Create Your Own AI Models
If KarlBot is right, you need to try creating your own AI models, tweaking existing ones or creating your own from scratch. The latter is a very computationally intensive process, so the big AI companies are in a running battle to see who can build the biggest pile of processing power to make the next big thing. You don’t need to be an egotistical billionaire to create ML models, though: AutoML.org is an excellent place to start a deep dive into the huge pool of open-source projects that can corral, tag, sort, and process your data. It also offers starting points for training a model on this data.
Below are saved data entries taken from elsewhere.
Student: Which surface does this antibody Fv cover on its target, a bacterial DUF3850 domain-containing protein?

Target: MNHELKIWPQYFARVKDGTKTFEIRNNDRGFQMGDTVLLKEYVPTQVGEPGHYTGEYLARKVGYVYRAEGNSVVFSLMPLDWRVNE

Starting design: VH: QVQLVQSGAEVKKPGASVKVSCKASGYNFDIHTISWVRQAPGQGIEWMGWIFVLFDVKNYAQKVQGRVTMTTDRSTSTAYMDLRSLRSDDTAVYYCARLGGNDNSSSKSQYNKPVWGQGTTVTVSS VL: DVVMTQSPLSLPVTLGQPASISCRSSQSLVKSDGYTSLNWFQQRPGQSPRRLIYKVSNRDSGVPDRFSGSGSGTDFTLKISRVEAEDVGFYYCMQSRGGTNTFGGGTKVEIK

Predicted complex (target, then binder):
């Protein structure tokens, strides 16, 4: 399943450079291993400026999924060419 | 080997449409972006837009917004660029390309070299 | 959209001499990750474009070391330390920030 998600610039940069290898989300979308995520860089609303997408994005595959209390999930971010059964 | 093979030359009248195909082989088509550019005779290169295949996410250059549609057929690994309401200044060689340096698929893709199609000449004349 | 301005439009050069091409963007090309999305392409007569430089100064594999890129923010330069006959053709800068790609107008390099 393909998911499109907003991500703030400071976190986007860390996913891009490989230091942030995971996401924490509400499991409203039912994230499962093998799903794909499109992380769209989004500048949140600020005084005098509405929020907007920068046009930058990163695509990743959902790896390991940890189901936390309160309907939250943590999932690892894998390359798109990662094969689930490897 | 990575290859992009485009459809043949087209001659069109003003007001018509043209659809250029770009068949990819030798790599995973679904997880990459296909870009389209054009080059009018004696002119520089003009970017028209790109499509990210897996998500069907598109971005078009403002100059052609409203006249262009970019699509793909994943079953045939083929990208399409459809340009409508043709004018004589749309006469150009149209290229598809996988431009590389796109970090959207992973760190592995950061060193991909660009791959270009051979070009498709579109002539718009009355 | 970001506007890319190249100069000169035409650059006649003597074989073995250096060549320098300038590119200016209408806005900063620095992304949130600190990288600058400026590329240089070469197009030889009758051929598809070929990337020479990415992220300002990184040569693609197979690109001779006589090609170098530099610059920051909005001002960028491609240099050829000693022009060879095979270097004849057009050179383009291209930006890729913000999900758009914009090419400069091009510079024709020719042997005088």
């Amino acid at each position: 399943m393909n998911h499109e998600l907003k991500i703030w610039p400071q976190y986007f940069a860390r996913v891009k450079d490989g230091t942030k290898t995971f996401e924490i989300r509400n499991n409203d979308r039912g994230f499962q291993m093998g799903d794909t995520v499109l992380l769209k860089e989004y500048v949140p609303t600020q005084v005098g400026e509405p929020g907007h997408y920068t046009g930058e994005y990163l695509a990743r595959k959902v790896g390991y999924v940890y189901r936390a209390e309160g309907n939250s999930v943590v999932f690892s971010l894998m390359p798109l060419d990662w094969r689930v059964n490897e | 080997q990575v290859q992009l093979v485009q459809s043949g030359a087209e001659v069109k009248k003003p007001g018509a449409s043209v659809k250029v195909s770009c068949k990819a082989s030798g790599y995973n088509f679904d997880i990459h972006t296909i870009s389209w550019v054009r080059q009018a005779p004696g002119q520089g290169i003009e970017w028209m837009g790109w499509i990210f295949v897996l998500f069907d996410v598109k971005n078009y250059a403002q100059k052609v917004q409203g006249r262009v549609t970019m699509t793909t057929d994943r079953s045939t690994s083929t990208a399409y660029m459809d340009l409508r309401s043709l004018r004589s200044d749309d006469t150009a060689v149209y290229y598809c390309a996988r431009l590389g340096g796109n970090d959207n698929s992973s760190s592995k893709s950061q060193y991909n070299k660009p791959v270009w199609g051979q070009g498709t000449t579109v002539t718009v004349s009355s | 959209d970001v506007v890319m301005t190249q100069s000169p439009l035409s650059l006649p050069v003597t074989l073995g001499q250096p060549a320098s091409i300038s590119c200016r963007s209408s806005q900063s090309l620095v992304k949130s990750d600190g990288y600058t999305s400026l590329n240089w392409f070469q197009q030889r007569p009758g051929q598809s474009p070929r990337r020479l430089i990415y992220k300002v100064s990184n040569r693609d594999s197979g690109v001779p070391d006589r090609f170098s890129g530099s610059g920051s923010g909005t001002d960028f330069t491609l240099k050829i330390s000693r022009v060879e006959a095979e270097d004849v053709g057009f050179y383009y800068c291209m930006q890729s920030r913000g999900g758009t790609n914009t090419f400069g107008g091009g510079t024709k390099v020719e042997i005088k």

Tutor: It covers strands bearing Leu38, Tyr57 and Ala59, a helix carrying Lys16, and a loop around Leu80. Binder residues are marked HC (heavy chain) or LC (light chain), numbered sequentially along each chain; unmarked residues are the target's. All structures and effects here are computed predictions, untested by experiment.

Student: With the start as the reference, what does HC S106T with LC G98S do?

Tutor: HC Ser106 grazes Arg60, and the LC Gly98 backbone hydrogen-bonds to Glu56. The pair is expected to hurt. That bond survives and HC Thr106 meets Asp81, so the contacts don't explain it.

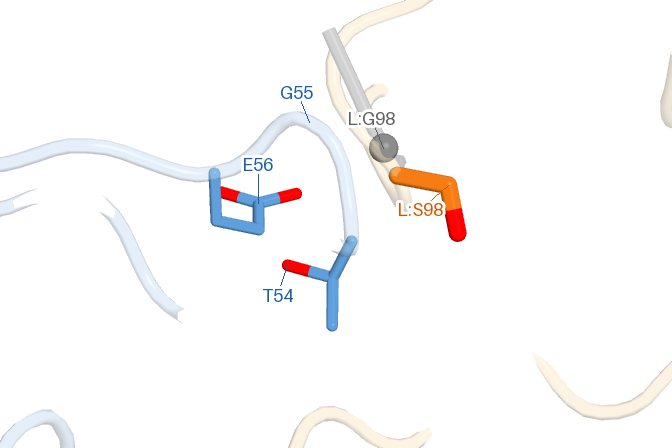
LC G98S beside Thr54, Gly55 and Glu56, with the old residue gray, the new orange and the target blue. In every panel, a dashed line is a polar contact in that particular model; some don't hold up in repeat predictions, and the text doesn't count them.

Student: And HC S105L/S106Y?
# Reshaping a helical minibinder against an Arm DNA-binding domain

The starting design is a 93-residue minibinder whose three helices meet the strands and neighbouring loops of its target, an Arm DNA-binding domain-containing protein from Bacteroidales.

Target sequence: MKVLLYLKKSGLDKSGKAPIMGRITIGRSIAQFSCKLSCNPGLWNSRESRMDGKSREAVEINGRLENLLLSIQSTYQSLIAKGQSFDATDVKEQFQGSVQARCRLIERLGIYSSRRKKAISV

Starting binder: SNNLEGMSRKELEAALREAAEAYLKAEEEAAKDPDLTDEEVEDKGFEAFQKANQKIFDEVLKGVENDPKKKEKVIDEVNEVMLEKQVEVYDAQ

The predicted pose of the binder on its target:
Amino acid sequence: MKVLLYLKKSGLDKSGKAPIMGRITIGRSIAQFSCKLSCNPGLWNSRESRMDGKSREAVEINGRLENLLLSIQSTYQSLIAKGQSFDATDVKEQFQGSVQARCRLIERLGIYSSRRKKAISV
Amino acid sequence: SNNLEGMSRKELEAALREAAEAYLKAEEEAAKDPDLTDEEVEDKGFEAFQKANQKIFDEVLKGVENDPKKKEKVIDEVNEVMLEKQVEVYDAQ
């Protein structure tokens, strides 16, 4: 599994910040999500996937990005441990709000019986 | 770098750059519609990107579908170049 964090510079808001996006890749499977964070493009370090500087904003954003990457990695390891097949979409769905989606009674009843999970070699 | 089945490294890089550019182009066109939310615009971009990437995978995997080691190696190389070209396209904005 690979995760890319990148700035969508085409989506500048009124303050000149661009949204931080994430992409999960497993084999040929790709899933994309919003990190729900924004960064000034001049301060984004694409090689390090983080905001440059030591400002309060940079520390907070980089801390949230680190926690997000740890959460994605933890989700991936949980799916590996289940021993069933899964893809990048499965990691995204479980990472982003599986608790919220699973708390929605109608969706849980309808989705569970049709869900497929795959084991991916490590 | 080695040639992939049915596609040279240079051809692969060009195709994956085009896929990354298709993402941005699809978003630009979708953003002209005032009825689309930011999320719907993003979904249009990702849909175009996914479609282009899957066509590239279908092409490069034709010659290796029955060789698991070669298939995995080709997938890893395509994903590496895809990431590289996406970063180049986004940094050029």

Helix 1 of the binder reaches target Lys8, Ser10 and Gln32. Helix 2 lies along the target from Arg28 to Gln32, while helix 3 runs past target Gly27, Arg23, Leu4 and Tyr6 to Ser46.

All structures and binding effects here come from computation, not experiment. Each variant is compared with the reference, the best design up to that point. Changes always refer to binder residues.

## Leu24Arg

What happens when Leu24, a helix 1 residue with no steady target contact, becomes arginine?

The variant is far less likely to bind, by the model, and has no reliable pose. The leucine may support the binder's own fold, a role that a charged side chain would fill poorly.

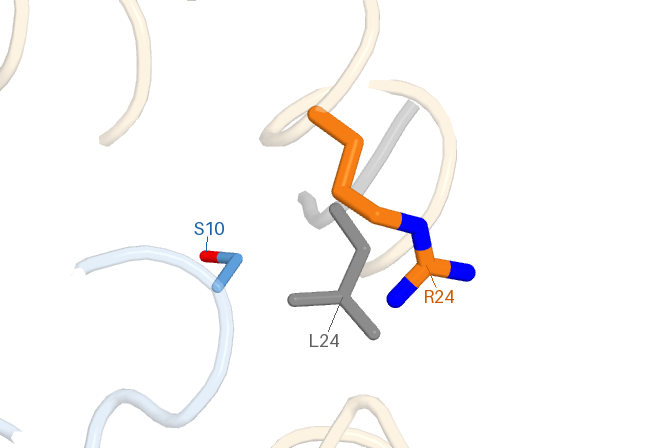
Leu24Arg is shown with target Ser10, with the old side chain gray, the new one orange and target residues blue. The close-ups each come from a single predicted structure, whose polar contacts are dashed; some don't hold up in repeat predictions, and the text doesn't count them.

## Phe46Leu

Tweak An Existing AI Model
If your don’t want to start from scratch, retraining an existing AI model might be what you need, through creating a Low-rate Adaptation (LoRA). These tweak existing models, rather like adding a filter to a camera. A good place to start experimenting with these is AI Toolkit, a set of tools that can be run locally or on providers like RunPod and Gradio to create LoRAs and similar model tweaks.
Build An AI Cluster
One rule of programming AIs is that too much is never enough: You can never have more computing power than you need to run and create AI models. Rather than just buying a faster PC, creating a cluster of computers that can run a single AI model is often easier. A simple way to start doing this on a home lab is Exo Explore. This new open-source project automatically discovers devices on your local network and balances the load of handling AI queries between them. It even works with different platforms, running on most systems that can run Python. However, Windows support is not yet available except by running it through the Windows Subsystem for Linux (WSL). To the client, it looks like a single device that supports ChatGPT API endpoints, so it won’t require many changes to implement. It even creates a simple WebUI interface for simple typed prompts.